W sumie – bieda i rozczarowanie tych na dole, chciwość i żarłoczność tych na górze tworzą zatrutą, podminowaną atmosferę, którą wyczuwa wojsko i podając się za obrońcę skrzywdzonych i poniżonych, wychodzi z koszar i sięga po władzę.

Wtorek – tam-tamy wzywają na wojnę

Korespondencja z Nigerii Wschodniej zamieszczona dziś w wychodzącym w Lagos dzienniku „The Daily Telegraph”:

„Enugu. – Kiedy wiadomość o aresztowaniu premiera Nigerii Wschodniej dr. Michaela Okpary dotarła do jego rodzinnego okręgu Bende, we wszystkich okolicznych wioskach – w Ohuku, Ibeke, Igbere, Akyi, Ohafia, Abiriba, Abam i Nkporo – zaczęły bić wojenne tam-tamy, wzywając bojowników plemienia na wojnę. Wojownikom powiedziano, że jacyś ludzie uprowadzili ich rodaka dra Okparę. Z początku wojownicy sądzili, że to dzieło agentów rządzącej koalicji i postanowili rozpocząć wojnę. Wszyscy właściciele oddali swoje wozy do dyspozycji wojowników. W ciągu kilku godzin stolica Nigerii Wschodniej – Enugu – została zajęta przez armię wojowników plemienia uzbrojonych po zęby w miecze, włócznie, łuki i tarcze. Wojownicy śpiewali pieśni wojenne. W całym mieście dudniły tam-tamy. W tym stanie rzeczy wyjaśniono dowódcom kolumn wojowników, że to armia przejęła władzę, a dr. Okpara jest żywy, tyle że przebywa w areszcie domowym. Kiedy wojownicy zrozumieli to, co im powiedziano, wyrazili radość i zaczęli wracać do swoich wiosek”.

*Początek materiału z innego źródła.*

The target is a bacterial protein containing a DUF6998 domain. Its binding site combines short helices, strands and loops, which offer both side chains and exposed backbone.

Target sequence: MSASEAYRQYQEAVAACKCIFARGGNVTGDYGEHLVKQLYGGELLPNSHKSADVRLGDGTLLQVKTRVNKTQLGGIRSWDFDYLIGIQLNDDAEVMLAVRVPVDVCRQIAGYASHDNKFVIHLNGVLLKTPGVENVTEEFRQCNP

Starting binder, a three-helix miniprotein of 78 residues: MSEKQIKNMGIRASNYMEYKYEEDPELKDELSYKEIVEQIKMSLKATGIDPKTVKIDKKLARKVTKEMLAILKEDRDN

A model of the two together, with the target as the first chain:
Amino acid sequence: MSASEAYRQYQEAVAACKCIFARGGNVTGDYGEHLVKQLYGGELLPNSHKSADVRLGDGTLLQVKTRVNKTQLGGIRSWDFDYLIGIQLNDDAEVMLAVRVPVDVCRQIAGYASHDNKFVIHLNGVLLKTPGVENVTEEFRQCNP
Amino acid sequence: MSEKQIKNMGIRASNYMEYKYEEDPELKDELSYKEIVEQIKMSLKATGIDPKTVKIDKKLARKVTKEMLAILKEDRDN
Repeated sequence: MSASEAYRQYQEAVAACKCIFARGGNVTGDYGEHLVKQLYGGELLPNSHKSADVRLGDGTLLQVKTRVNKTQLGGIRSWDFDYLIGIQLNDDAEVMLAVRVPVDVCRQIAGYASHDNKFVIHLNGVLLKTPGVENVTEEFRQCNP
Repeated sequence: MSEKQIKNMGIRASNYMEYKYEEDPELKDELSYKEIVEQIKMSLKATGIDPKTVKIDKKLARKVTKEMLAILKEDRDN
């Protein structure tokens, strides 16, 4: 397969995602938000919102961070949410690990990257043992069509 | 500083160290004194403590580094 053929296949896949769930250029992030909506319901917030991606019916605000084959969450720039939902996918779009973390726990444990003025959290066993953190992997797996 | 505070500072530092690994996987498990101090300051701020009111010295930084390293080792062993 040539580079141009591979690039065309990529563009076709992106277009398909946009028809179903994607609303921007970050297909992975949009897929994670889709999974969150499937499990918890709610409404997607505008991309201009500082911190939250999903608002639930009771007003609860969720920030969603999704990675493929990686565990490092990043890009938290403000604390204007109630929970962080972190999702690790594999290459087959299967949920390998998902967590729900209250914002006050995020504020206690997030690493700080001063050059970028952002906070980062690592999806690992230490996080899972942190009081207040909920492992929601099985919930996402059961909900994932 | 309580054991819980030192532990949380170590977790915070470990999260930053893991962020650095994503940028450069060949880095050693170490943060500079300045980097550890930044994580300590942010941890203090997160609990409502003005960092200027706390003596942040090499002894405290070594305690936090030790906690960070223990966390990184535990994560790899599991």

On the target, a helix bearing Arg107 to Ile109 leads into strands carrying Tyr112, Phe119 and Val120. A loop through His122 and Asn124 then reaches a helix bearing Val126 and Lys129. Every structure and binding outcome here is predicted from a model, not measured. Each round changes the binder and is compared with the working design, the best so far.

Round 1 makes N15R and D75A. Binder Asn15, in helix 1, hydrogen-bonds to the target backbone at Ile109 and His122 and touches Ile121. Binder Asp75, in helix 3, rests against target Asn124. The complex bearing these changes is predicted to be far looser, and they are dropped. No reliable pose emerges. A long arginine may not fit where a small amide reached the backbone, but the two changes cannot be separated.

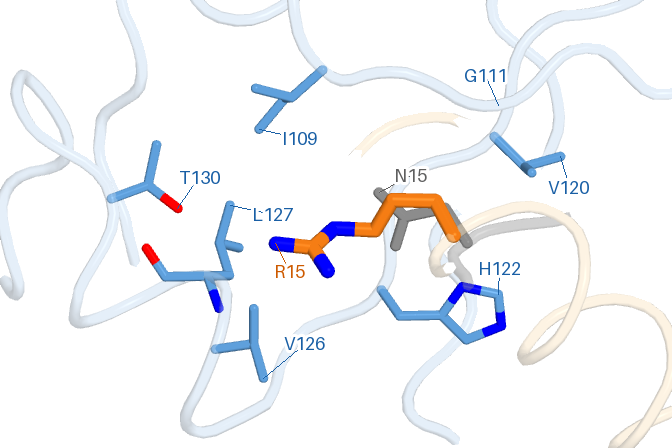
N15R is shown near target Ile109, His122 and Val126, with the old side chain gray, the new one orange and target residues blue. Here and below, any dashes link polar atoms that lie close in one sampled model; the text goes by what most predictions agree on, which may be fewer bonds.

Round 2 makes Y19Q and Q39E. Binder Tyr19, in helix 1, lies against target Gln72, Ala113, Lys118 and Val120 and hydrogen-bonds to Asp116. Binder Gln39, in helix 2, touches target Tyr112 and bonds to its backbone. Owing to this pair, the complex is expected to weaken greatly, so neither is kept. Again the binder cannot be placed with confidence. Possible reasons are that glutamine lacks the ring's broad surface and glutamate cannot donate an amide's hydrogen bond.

Czwartek, 20 stycznia – podróż do Ibadanu

Pojechałem do Nigerii Zachodniej dowiedzieć się, co ludzie mówią o przewrocie. Na rogatkach Lagos żołnierze i policjanci kontrolują samochody i bagaże. Z Lagos do Ibadanu jest 150 kilometrów zielonej drogi, która biegnie między łagodnymi wzgórzami. W ostatnich miesiącach, w czasie wojny domowej, zginęło na tej drodze wielu ludzi. Nigdy nie wiadomo, kogo spotka się za następnym zakrętem. W rowie leżą popalone samochody, najczęściej są to duże limuzyny z rządowymi numerami. Zatrzymałem się przy jednej – ciągle leżą w niej zwęglone kości. Wszystkie miasteczka przy drodze noszą ślady walk. Szkielety spalonych domów albo domy zrównane z ziemią, puste jamy wypatroszonych sklepów, potłuczone meble, ciężarówki wywrócone kołami do góry, zgliszcza. Pusto, ludzie uciekli, rozproszyli się.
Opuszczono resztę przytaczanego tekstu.